## Given information
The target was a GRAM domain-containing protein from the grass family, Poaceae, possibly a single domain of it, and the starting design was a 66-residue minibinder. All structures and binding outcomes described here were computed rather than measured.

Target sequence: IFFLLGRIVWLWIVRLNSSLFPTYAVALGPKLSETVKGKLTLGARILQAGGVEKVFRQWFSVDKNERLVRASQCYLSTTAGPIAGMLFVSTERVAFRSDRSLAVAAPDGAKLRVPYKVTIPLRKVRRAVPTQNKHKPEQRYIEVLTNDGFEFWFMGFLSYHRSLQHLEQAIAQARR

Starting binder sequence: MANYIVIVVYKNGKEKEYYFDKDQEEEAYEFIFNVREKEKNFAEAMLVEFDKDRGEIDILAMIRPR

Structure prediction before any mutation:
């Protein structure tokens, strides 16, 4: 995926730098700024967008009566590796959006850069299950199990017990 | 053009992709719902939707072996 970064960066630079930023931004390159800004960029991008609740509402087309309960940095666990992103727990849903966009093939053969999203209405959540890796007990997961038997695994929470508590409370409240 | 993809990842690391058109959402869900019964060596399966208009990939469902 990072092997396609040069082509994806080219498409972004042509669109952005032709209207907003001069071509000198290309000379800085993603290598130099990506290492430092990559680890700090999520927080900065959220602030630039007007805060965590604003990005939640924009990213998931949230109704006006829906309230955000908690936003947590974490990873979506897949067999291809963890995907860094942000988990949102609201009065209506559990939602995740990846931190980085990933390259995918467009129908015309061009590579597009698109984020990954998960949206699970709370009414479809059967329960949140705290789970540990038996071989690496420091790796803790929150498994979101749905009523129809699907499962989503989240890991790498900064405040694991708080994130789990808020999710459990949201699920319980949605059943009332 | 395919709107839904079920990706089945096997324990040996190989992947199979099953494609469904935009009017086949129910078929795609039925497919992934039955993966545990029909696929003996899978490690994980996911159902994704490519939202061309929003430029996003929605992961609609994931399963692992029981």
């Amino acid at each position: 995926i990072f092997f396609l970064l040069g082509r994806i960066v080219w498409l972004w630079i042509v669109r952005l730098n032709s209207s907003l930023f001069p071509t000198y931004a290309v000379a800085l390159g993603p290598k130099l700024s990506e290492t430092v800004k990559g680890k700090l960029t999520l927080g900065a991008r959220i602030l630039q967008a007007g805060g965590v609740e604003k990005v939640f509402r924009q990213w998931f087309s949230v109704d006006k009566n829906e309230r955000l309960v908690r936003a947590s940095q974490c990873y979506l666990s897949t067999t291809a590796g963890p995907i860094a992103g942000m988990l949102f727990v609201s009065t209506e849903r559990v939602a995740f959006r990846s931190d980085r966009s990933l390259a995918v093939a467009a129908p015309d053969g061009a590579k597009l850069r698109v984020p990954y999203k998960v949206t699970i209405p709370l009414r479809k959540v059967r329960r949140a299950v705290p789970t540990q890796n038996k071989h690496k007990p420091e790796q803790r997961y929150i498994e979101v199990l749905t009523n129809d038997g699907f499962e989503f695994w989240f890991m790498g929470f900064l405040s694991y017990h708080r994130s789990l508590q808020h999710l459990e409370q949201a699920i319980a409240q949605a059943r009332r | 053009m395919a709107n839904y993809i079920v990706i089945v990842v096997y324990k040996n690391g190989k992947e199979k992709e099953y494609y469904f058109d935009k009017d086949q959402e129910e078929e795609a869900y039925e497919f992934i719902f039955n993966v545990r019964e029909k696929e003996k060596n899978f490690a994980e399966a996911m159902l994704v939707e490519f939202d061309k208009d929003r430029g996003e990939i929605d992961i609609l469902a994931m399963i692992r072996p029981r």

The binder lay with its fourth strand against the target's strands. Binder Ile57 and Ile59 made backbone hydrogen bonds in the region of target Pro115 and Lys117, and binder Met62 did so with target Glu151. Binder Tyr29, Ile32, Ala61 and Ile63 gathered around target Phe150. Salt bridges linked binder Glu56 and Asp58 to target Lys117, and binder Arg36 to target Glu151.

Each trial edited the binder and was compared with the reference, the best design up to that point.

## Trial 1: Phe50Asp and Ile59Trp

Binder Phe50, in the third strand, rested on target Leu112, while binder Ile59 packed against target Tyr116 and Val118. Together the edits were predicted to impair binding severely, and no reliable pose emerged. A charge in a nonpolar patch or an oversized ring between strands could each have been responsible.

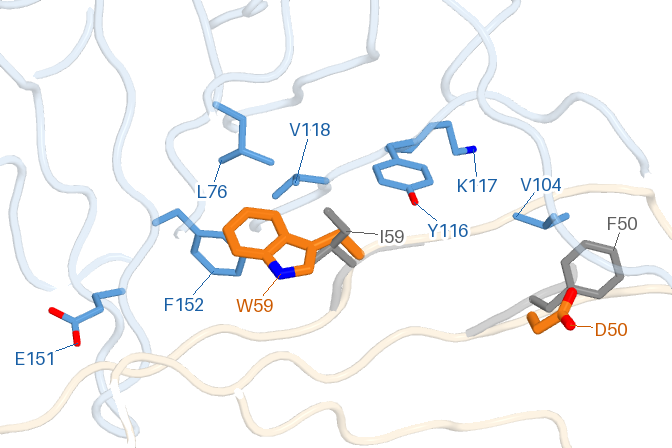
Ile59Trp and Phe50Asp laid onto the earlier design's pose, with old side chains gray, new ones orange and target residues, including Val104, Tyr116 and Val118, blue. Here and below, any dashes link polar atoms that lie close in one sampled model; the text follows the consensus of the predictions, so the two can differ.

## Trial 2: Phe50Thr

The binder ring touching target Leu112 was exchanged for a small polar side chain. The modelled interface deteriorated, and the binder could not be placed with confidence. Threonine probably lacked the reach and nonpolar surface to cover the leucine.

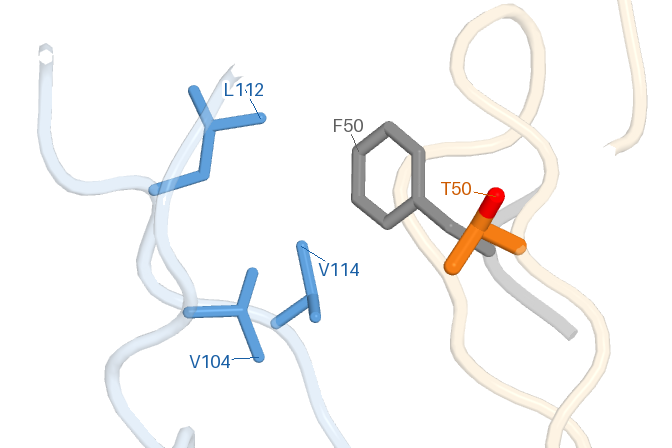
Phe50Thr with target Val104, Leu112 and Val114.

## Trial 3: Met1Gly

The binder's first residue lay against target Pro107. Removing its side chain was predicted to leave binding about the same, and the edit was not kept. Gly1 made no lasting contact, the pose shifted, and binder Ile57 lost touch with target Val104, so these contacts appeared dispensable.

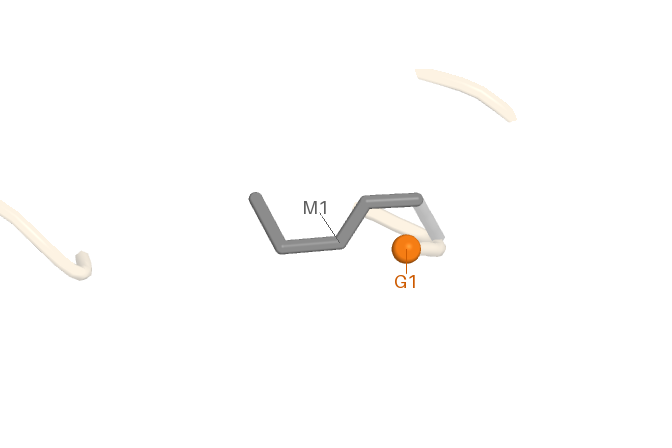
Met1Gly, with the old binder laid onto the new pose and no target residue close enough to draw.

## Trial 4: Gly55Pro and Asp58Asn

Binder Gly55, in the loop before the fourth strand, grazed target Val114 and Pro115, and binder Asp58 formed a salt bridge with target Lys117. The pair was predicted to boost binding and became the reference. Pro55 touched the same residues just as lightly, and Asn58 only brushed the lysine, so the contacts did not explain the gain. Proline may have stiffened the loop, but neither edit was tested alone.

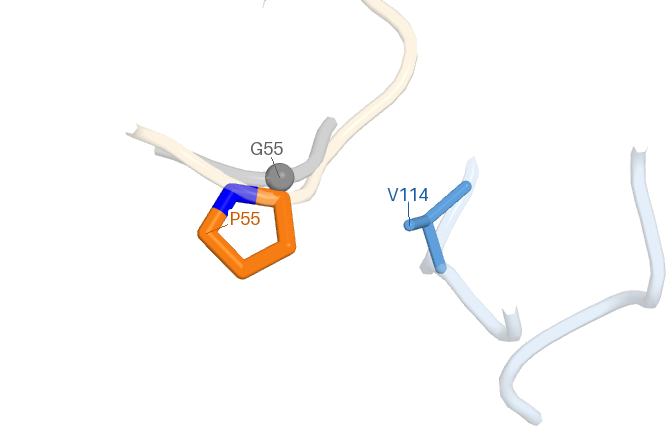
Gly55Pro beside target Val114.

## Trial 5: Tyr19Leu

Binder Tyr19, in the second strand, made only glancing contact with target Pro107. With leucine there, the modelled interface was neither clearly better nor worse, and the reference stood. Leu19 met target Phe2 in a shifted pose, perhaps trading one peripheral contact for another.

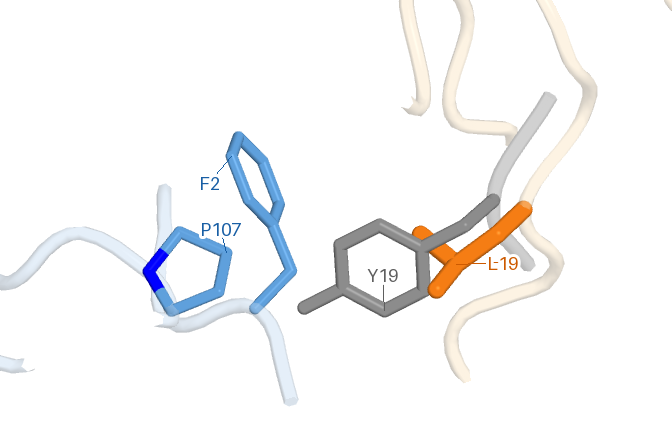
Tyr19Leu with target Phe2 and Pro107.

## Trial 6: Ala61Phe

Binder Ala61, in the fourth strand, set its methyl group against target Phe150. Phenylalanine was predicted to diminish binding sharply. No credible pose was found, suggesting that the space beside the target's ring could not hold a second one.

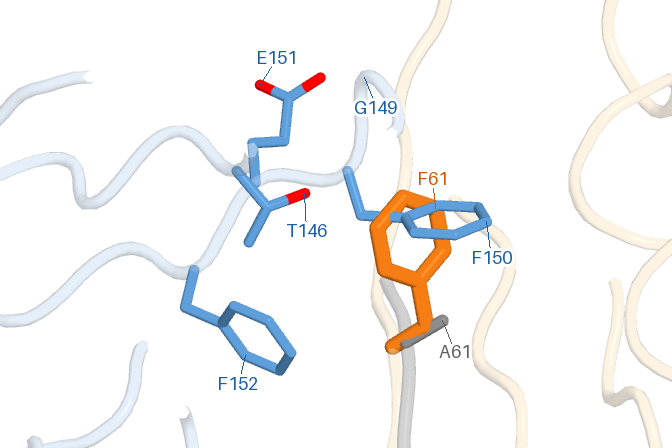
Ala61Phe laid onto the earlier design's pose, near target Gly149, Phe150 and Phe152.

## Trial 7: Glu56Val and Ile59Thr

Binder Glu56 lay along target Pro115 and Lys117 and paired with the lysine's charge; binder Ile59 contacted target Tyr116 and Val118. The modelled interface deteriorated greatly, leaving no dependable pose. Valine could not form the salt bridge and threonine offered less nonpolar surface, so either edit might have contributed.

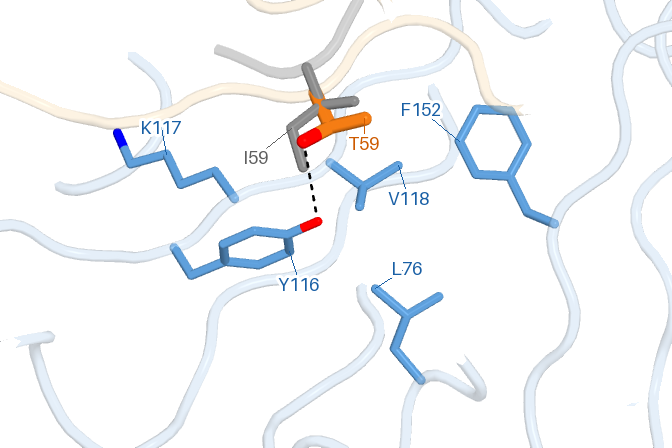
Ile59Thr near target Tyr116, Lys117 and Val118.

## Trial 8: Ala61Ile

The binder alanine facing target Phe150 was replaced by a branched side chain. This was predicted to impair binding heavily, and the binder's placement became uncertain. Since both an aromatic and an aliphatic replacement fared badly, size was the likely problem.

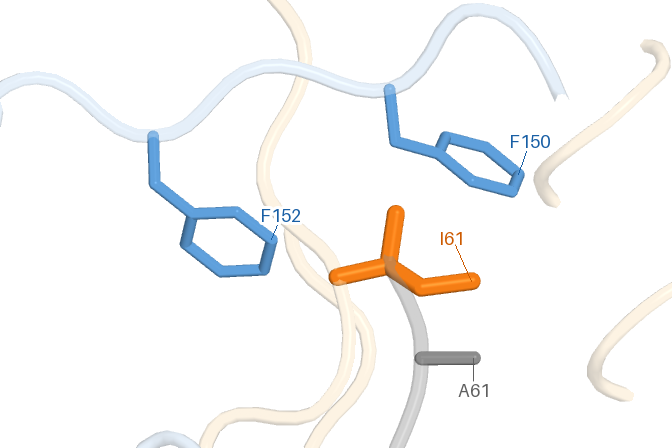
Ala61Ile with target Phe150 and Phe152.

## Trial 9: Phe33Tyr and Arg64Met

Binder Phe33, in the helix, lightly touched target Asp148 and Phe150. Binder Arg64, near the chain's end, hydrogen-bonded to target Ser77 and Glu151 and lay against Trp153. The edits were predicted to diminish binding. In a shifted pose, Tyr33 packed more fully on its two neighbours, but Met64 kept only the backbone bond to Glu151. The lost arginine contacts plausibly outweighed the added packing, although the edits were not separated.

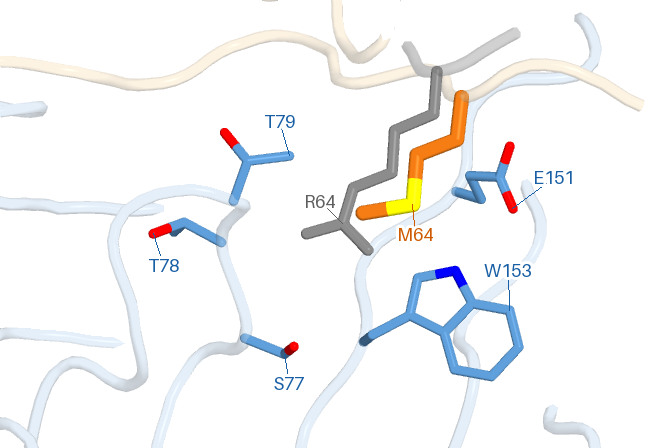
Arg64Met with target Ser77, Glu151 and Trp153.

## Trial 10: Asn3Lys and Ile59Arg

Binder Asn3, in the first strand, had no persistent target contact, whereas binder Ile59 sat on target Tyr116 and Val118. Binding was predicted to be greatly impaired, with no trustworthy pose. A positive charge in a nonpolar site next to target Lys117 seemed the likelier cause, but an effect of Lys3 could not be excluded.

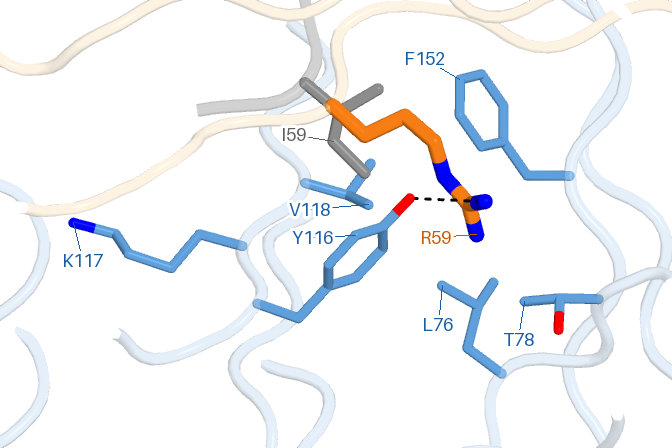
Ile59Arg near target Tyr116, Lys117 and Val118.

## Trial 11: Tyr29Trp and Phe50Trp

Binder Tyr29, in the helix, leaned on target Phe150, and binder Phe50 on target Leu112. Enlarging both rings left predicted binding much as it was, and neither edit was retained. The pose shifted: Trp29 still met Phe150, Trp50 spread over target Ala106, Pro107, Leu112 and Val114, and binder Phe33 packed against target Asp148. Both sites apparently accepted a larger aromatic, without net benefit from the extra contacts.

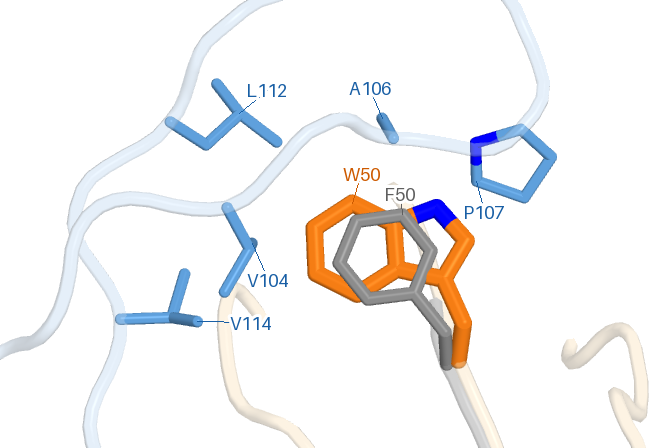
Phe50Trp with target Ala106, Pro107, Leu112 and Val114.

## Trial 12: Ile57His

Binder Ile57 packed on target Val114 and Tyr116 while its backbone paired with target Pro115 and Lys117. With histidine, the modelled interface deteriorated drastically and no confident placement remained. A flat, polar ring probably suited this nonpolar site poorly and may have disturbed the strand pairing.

## What is expected
Using the records given above, list every line that includes the word "surface".

## Response to the task
The binder ring touching target Leu112 was exchanged for a small polar side chain. The modelled interface deteriorated, and the binder could not be placed with confidence. Threonine probably lacked the reach and nonpolar surface to cover the leucine.
Binder Glu56 lay along target Pro115 and Lys117 and paired with the lysine's charge; binder Ile59 contacted target Tyr116 and Val118. The modelled interface deteriorated greatly, leaving no dependable pose. Valine could not form the salt bridge and threonine offered less nonpolar surface, so either edit might have contributed.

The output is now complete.